Marxist reforms for the NBA

Bertil Ollmann writes:

The rules of basketball have changed often over the years, so I hope no one will object if I offer a few modest revisions to make this truly wonderful game even better:

First, I would charge an admission fee not only to watch the game but to play in it. And the more one pays, the longer one gets to stay in the game.

Second, there should be a price paid for each shot taken, and the easier the shot, the more it should cost.

Third, as for fouls, one should be able to pay the referees, so that they never call any fouls on you (or walking or double dribble violations for that matter).

Fourth – and maybe most important – there is no good reason that the baskets should be the same height for both teams. It should be possible for the team that pays more to have its basket lowered, and for double that amount to have the basket  the other team is going for raised.

Under present rules, those players who are taller and better coordinated and can run faster and jump higher have all the advantages. My rules would exchange the advantages enjoyed by these people for other advantages that would benefit  a different  group, one that  has been poorly served by basketball as now played. That group is the rich.  With my rules, the rich would possess all the "talent" (what it takes to win) and – more in keeping with what occurs in the rest of society –  never lose a game.
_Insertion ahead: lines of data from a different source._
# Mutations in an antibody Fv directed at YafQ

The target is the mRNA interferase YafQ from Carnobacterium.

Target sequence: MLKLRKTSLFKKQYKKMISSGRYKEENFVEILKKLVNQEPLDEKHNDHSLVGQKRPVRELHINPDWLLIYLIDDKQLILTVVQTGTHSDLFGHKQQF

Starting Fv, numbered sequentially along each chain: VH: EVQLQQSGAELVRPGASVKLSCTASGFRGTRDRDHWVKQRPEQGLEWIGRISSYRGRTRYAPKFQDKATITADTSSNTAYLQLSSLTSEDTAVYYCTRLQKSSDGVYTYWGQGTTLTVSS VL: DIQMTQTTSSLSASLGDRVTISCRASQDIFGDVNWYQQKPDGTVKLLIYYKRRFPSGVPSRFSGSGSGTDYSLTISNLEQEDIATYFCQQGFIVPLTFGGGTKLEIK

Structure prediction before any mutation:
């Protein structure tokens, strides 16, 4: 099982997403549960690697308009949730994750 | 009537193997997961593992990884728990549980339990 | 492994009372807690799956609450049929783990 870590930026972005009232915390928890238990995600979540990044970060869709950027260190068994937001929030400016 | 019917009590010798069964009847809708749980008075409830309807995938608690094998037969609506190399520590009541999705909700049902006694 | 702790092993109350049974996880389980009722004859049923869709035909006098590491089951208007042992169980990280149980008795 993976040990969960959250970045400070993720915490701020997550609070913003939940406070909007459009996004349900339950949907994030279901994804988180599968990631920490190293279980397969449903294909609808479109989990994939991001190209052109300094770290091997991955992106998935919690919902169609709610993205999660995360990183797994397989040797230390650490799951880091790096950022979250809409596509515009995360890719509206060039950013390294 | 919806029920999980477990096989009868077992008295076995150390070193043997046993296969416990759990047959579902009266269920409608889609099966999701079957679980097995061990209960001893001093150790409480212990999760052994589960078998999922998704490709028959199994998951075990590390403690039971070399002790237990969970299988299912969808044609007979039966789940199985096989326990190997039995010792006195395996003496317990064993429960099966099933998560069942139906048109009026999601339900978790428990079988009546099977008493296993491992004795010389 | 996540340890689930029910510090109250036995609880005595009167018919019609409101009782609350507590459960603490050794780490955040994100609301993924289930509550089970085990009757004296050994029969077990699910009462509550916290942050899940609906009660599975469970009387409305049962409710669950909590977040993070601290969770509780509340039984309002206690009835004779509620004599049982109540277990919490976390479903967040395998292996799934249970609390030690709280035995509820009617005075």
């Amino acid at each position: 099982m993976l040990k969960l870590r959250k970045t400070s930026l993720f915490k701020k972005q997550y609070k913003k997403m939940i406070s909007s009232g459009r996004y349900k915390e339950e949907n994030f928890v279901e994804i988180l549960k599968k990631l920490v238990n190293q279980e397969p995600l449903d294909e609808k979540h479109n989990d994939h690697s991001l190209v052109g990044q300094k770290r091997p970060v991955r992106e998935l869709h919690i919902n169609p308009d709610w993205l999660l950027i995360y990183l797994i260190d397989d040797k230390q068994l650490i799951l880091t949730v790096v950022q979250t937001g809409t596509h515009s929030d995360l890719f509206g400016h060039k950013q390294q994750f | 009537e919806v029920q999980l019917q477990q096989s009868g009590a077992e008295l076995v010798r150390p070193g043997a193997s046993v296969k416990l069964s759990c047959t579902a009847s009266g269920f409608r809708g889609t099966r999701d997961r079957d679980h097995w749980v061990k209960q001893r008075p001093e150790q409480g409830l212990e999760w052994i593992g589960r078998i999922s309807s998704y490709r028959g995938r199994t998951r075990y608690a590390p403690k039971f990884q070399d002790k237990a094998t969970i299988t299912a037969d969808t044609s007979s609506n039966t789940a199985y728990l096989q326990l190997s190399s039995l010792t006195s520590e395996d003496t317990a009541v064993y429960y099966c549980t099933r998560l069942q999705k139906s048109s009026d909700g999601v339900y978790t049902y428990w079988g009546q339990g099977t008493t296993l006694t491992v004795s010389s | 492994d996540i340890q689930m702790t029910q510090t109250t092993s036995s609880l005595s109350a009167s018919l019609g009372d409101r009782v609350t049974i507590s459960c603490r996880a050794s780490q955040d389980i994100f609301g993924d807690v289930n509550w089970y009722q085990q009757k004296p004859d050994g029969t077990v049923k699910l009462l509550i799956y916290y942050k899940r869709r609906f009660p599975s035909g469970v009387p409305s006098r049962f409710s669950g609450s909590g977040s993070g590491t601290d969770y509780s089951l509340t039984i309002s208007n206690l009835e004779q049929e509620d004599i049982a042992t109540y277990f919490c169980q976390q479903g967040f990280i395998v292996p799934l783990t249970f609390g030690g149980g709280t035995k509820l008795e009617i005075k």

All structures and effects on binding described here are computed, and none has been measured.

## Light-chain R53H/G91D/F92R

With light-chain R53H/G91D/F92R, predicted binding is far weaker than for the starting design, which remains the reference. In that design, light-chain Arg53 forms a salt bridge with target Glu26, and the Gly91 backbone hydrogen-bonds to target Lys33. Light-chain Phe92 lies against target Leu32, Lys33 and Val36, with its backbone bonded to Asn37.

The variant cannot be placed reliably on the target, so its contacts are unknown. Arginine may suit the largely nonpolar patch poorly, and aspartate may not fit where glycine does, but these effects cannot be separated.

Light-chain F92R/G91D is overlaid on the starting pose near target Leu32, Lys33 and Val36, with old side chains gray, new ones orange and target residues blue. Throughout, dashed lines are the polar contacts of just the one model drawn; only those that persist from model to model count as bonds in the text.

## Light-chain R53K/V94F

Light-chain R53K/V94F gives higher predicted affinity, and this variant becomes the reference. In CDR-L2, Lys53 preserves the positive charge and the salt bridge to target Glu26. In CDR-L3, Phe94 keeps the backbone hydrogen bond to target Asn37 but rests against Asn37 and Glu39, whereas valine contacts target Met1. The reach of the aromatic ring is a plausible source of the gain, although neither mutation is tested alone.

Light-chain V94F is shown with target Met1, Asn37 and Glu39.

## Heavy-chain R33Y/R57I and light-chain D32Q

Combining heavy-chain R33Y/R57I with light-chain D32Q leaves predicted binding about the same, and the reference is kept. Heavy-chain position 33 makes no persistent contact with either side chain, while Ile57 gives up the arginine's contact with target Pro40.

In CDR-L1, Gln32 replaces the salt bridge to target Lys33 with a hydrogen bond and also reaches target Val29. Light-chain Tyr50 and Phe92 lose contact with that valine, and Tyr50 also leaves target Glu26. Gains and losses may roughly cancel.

The (ostensible) goal is to educate people about how capitalism really works. But if we are going to play the game of caricatures, I’d like to see a "democratic NBA."  The vote of the crowd determines who wins the game.  Your points can be taken away from you at any time and given to the other team.  And note that foreign policy — arguably the most important thing our government does — is determined solely by the vote of the crowd of the home team.